When The Levy Breaks

When I married Sarah, hidden in the vows was the clause that I am to vote yes for public school levies for the rest of my life. I could live with that, despite my Libertarian-ish ways.

Despite being bothered by the fact that only a government institution could abruptly find itself $72 million in debt. Despite the fact that only government budgets must separate capital funds from operational funds, leading to a ridiculous situation where teachers and staff are cut while nearly $1 billion is spent on building new schools. Despite the fact that these levies continue to feed into a public school funding formula that has been declared unconstitutional multiple times by the Ohio Supreme Court (SCOO?). Despite the fact that the teachers unions allow the youngest, cheapest, most energetic teachers to be cut first, while the teachers who have taught the longest are allowed to do and change the least while being paid the most.

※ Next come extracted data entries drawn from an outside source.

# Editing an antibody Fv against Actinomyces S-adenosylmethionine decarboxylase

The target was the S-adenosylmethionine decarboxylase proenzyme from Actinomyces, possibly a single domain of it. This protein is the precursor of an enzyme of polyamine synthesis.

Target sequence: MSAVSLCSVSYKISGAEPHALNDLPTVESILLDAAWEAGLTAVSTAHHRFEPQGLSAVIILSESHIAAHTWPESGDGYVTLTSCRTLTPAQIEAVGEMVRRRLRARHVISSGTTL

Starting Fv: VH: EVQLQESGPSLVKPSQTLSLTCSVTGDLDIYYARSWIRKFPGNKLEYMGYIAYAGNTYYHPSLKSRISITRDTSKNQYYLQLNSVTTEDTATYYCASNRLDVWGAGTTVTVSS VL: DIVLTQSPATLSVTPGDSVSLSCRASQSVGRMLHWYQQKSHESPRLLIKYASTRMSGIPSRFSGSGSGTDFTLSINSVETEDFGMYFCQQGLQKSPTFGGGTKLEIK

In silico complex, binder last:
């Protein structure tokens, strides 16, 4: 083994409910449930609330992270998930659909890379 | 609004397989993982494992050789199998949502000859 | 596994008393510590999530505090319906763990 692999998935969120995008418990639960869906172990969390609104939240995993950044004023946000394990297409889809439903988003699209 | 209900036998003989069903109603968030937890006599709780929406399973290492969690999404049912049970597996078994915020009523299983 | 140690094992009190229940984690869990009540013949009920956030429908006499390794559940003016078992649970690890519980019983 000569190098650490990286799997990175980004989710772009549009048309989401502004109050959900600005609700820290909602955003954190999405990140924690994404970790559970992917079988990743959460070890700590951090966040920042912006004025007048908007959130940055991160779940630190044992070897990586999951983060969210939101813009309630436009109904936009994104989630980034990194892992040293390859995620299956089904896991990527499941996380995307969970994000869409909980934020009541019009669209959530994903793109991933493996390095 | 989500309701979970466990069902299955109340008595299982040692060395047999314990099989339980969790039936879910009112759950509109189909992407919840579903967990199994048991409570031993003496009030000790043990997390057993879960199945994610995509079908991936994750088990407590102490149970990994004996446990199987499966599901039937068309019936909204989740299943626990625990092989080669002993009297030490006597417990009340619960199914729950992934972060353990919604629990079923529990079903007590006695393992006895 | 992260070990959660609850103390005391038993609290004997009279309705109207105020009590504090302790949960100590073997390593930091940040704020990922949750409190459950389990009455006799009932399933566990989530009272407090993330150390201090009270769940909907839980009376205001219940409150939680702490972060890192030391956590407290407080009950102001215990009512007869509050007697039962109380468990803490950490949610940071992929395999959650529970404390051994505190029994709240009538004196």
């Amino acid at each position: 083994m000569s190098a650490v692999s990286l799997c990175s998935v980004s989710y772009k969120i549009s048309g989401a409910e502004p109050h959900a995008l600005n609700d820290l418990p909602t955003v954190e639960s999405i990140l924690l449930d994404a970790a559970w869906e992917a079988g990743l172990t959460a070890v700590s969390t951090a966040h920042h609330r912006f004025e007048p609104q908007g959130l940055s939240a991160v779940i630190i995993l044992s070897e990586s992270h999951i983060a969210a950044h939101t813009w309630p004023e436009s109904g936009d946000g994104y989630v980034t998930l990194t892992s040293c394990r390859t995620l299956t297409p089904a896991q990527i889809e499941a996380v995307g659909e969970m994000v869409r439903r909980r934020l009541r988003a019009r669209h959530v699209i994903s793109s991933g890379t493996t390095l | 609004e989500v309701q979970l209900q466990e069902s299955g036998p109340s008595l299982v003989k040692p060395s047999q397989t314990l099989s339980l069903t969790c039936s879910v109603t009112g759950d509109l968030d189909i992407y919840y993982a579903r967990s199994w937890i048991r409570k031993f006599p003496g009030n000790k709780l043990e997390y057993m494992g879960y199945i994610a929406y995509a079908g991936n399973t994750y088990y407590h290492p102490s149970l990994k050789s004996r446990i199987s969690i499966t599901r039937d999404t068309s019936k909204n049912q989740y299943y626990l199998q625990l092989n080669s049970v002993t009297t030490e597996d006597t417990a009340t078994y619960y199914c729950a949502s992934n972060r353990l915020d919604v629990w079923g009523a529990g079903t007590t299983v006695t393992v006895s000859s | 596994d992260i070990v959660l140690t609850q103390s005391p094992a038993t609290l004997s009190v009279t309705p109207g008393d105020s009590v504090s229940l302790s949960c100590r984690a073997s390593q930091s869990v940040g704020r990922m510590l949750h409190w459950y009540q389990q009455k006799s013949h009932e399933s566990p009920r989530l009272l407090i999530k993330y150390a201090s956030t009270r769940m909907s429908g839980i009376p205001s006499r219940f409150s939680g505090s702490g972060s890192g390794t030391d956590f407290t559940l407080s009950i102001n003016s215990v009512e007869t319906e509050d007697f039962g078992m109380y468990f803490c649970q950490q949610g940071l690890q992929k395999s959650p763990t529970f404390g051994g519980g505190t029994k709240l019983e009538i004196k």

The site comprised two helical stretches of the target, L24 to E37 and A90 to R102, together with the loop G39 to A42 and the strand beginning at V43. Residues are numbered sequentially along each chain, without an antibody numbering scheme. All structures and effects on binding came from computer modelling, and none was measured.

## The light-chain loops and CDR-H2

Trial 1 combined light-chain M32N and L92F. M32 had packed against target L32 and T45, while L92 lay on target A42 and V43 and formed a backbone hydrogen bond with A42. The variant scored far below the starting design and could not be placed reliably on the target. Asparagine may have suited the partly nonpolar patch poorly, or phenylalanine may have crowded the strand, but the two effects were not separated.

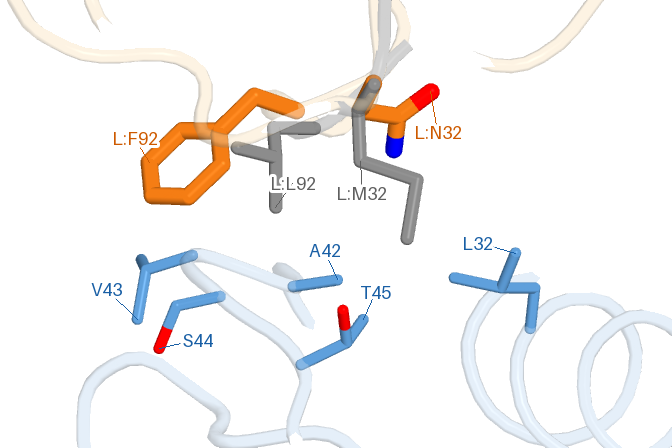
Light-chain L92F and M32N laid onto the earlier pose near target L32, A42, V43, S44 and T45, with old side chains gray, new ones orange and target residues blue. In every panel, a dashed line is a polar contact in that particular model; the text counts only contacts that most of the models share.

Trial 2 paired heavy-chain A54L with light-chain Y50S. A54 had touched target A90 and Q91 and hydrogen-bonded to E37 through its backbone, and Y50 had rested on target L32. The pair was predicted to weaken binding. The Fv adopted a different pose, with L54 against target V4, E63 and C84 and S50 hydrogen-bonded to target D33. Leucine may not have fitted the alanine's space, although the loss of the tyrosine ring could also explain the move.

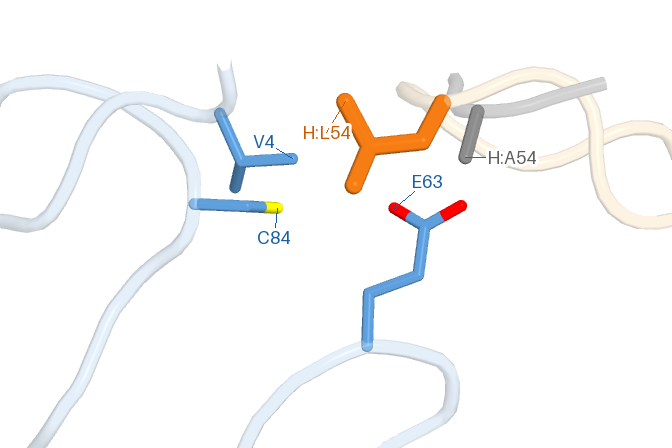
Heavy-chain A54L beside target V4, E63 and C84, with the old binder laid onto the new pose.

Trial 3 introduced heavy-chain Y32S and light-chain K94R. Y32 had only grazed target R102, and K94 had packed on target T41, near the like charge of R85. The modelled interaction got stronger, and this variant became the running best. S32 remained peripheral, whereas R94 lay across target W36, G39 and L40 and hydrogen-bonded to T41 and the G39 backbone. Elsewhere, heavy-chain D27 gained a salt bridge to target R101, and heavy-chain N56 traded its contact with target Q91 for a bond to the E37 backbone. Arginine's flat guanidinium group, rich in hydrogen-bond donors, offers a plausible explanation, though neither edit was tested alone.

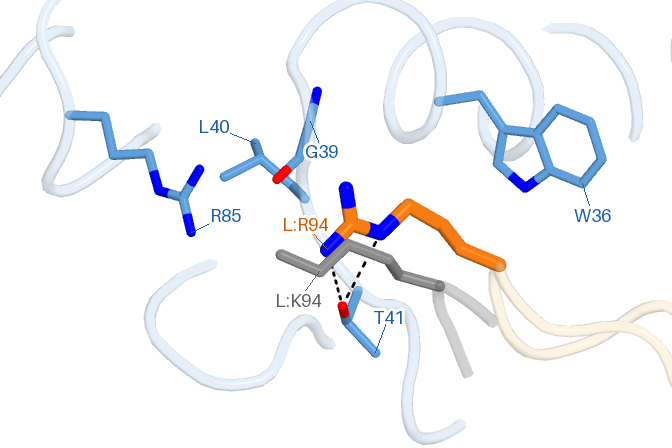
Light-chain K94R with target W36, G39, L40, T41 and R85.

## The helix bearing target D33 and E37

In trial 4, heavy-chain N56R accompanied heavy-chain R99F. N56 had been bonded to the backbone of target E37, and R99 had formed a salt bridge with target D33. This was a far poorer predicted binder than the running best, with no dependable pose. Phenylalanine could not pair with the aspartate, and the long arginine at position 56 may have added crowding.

Despite all these things, I support the upcoming CPS levy. And you should too. Because they haven't asked for a new operating levy in 7 years. Because these teachers work in extraordinary - no - super-ultra-extraordinary environments. Where they are required to do more and more with less and less. Get to school at 7 am. Use one hour to plan 6 hours of talking. No bathroom breaks. A half-hour for lunch, maybe, if you don't eat while grading. No office supplies. No assistants. No climate control. Advanced education requirements with no advanced salary. Kids who misbehave. Kids who are behind. When you get home, maybe you can grade some more. At least you get summers off.

And that was all before No Child Left Behind. You see, in the past few decades, kids who were behind, or were severe behavior problems, were either casually advanced or forgotten about altogether. But NCLB is literal in its name and its intent. But that last 10%-20% of kids who never graduated high school and weren't thought of again, it takes a lot more than 10%-20% of extra effort to get them to meet ever-rising federal standards. A lot more.

So now, on top of all the problems with education that were already there, now teachers have to participate in counseling, intervention, special education, and behavior plans. More counselors. More psychologists. More aides. More specialists. And where does the money to pay all these people come from?

No where at the moment. But the levy, our disproportionate property tax unconstitutionally funded levy, will help.